C) Por último, señala que el testimonio del perjudicado no es verosímil porque actuó guiado por un móvil espurio, al estar denunciado por la acusada ante el Juzgado de Violencia sobre la Mujer. Ciertamente, la existencia de ese procedimiento aconsejaba, en buena lógica, valorar con extrema cautela el testimonio del denunciante. Y así lo hizo el Juzgado, que buscó -y encontró- elementos objetivos de corroboración determinantes, como el informe del Centro Cometa que confirma en gran medida el relato acusatorio. Por tanto, cualquier posible sospecha de verosimilitud por el motivo apuntado quedó razonablemente excluida.

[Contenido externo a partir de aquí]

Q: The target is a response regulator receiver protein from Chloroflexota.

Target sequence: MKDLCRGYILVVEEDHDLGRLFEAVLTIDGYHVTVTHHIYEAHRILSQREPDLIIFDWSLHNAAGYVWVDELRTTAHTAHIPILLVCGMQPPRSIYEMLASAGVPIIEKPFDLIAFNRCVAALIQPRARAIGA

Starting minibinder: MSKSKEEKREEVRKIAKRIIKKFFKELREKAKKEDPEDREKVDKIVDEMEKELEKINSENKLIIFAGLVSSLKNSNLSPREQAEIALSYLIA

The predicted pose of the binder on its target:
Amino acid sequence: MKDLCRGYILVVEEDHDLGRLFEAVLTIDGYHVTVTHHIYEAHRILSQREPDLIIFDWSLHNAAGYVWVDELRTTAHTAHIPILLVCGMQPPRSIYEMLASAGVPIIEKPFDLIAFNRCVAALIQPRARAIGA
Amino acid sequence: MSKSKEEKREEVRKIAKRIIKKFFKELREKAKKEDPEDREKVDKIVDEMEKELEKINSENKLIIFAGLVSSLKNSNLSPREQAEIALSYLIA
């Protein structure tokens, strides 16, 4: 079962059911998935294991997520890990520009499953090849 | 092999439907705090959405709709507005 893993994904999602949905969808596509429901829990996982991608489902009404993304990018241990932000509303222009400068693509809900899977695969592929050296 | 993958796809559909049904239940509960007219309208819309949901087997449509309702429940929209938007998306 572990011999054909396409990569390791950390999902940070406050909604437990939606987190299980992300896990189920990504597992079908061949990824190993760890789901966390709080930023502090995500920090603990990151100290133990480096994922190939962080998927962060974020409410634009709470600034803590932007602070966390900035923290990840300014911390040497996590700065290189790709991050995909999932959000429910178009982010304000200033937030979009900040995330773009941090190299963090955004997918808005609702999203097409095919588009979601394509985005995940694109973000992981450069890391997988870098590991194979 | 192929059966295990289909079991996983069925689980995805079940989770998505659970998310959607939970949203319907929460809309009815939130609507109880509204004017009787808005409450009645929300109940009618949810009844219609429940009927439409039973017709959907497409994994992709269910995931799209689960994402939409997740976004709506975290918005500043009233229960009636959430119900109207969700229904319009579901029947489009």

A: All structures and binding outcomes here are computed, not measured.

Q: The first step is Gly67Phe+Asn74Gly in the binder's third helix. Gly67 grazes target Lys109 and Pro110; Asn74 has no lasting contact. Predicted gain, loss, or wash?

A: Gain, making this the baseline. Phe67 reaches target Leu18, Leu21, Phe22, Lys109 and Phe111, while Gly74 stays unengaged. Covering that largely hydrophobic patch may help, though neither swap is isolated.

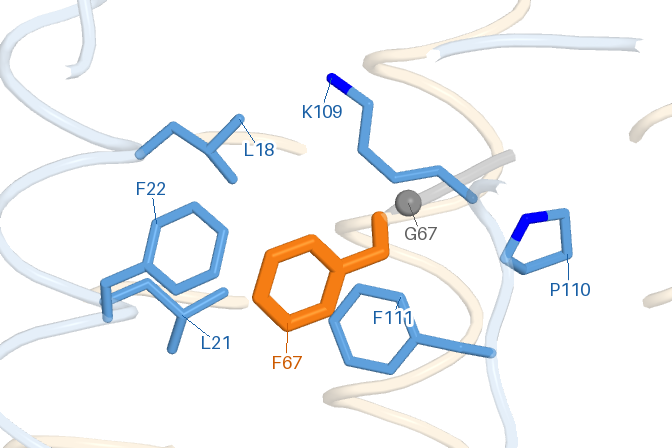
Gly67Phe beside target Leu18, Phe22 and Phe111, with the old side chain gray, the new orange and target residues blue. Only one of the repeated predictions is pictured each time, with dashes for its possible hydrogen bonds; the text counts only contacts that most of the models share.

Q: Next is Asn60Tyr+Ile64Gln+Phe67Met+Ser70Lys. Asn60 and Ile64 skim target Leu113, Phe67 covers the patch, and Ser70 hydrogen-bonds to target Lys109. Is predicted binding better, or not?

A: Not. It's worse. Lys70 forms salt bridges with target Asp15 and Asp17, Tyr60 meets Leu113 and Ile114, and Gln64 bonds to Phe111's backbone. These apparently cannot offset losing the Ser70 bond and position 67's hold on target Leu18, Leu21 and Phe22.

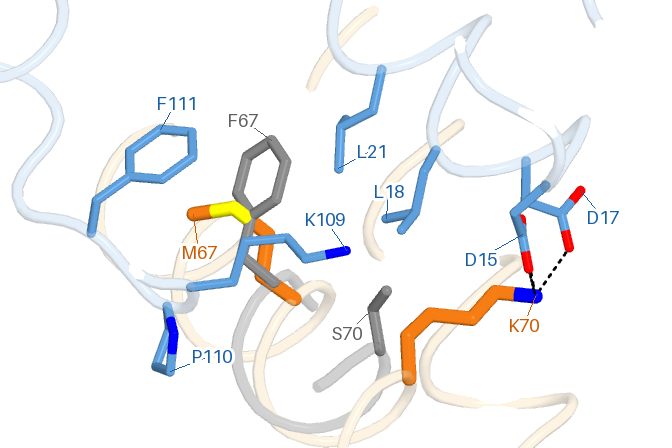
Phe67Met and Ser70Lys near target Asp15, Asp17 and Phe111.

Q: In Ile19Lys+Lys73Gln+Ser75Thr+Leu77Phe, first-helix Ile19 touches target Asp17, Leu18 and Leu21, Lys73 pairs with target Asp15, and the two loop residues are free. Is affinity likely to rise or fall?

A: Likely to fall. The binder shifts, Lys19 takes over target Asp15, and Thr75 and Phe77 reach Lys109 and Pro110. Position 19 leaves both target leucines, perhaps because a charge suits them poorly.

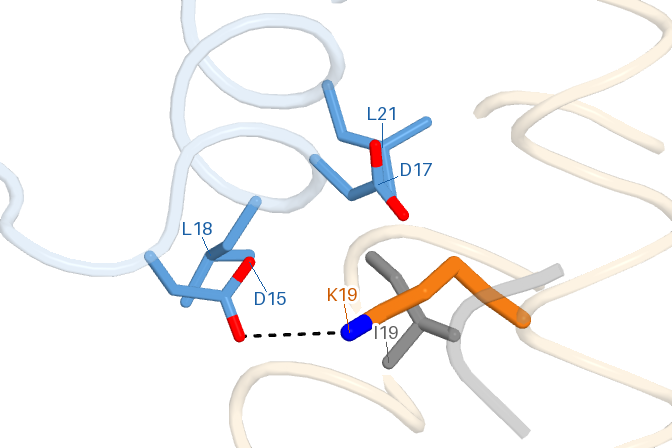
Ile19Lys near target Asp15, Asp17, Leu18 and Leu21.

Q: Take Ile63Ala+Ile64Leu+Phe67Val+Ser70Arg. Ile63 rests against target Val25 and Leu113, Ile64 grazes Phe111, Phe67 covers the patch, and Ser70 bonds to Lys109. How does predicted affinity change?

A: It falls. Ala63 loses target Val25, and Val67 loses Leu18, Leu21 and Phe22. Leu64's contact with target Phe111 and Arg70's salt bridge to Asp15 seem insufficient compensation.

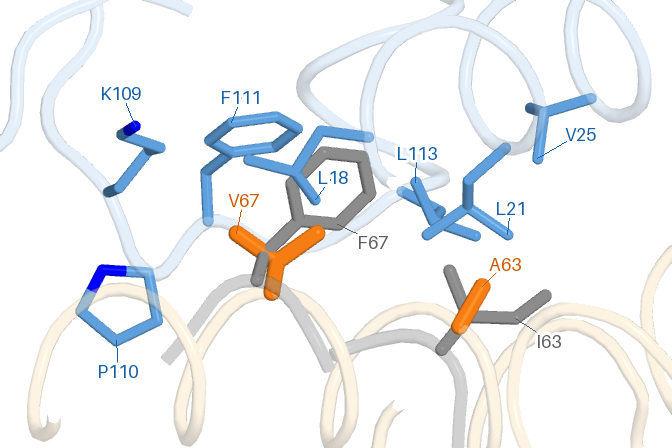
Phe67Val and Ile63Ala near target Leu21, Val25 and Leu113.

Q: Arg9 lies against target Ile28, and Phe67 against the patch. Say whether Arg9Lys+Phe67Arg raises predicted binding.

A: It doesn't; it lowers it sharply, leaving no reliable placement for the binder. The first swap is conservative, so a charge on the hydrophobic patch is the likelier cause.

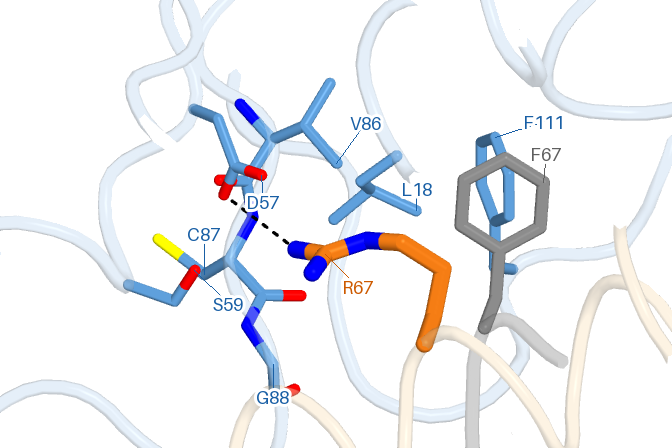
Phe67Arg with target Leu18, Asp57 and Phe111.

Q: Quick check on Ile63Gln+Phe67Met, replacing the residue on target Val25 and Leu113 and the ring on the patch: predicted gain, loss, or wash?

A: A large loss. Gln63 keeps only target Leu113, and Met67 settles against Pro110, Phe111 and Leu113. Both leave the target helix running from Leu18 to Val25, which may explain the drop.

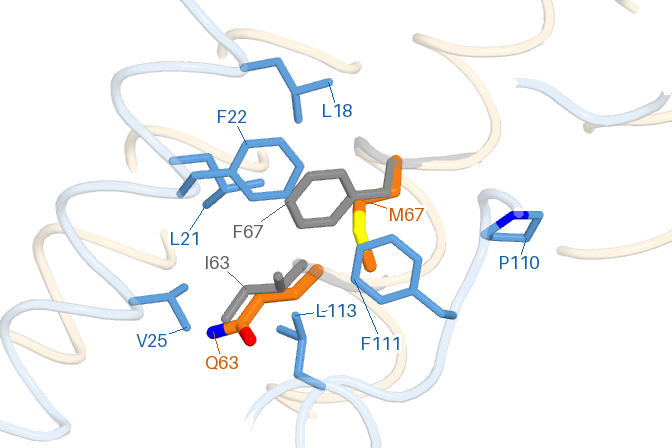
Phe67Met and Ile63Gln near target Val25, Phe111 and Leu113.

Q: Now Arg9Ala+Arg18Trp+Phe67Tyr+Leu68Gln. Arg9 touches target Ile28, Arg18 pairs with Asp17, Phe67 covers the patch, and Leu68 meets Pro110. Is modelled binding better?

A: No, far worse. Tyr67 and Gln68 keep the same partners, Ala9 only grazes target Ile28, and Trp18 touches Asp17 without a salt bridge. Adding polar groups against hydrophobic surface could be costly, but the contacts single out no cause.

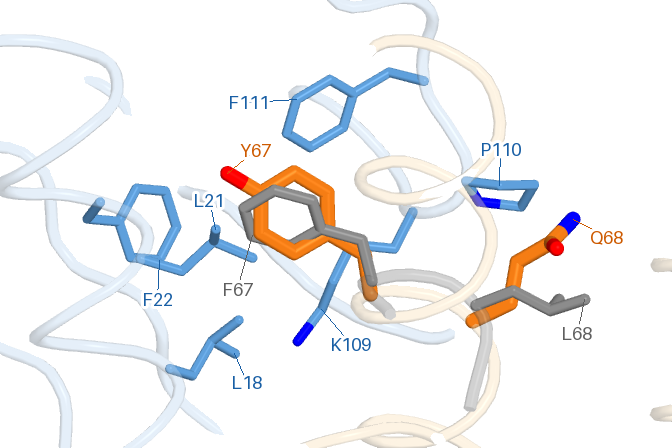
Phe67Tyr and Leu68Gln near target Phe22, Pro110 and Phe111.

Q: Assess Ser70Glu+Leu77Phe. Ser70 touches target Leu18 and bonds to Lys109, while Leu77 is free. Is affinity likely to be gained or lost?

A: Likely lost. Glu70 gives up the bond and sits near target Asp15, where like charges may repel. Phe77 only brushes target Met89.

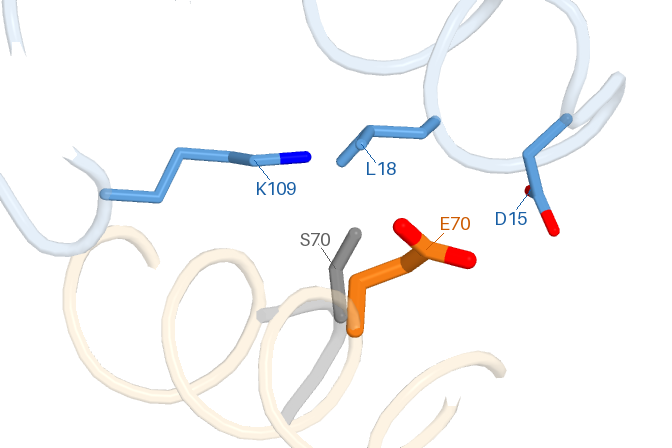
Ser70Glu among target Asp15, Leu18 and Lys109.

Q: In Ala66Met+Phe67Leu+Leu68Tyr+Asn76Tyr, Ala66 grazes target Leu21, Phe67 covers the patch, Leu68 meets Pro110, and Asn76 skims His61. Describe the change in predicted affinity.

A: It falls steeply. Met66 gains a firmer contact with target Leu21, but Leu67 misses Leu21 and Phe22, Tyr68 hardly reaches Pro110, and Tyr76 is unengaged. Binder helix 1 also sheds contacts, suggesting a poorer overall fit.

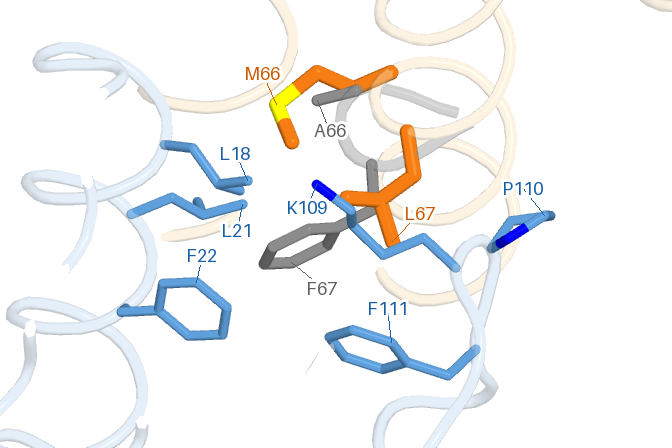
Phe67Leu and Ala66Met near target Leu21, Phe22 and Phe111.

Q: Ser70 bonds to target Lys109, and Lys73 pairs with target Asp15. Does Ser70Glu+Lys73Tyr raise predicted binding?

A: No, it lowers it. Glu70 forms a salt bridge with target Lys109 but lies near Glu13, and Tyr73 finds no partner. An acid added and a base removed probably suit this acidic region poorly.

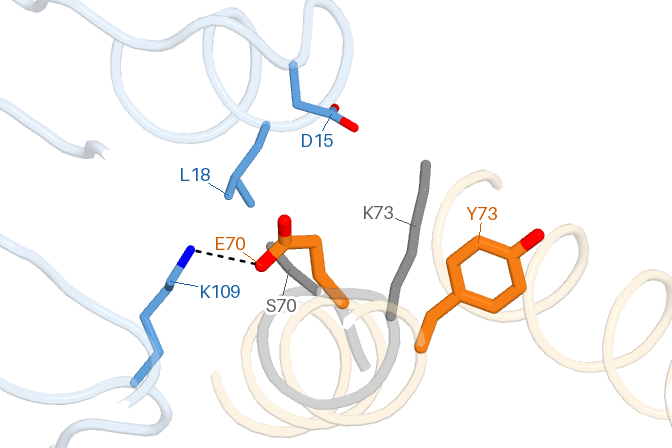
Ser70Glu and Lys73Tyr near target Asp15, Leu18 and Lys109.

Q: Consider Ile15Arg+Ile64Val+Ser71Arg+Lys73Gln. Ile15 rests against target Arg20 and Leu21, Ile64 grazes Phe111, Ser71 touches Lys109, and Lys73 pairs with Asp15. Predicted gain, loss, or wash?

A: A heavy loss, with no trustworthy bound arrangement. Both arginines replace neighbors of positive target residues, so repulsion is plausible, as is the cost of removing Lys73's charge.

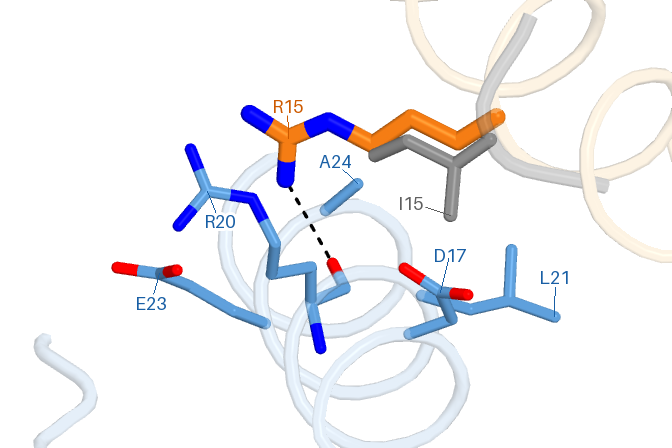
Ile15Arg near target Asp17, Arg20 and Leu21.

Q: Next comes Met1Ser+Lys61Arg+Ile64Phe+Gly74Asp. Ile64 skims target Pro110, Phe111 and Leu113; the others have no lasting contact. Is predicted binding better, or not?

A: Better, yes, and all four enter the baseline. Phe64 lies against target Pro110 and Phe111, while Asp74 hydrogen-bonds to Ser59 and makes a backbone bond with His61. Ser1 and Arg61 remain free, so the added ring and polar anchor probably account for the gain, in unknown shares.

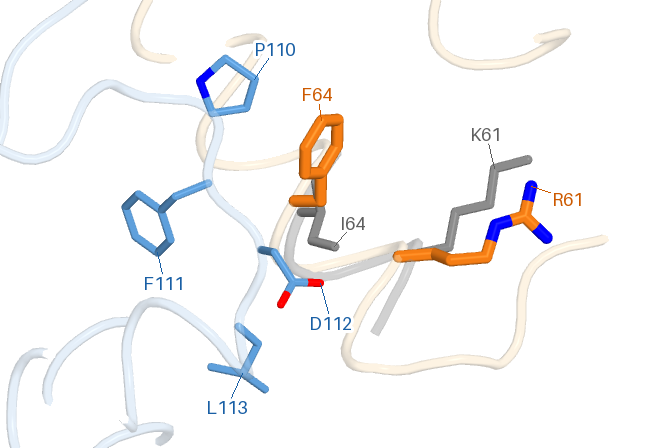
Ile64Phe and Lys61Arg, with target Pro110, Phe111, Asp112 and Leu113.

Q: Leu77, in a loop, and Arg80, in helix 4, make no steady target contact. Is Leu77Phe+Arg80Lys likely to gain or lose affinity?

En suma, la prueba con que contó el Juzgado fue correctamente valorada y resultaba suficiente por su contenido y sentido incriminatorio para desvirtuar la presunción de inocencia, por lo que el motivo de apelación ha de ser rechazado.



QUINTO.- No concurren razones para hacer expresa imposición de las costas de esta alzada, por lo que serán declaradas de oficio.

VISTAS las disposiciones citadas y demás de pertinente y general aplicación,

Fallo

Que, con DESESTIMACIÓN del recurso de apelación deducido por la representación procesal de Dª. Andrea contra la sentencia dictada con fecha de 8 de octubre de 2019 por el Juzgado de lo Penal nº 4 de Almería en las actuaciones de las que deriva la presente, CONFIRMAMOS dicha resolución, declarando de oficio las costas de esta alzada.

Devuélvanse los autos originales al Juzgado de procedencia acompañándose de certificación literal de la presente resolución a efectos de ejecución y cumplimiento, de lo que se acusará recibo para constancia en el Rollo de Sala.

Así por esta nuestra sentencia, definitivamente juzgando, lo pronunciamos, mandamos y firmamos.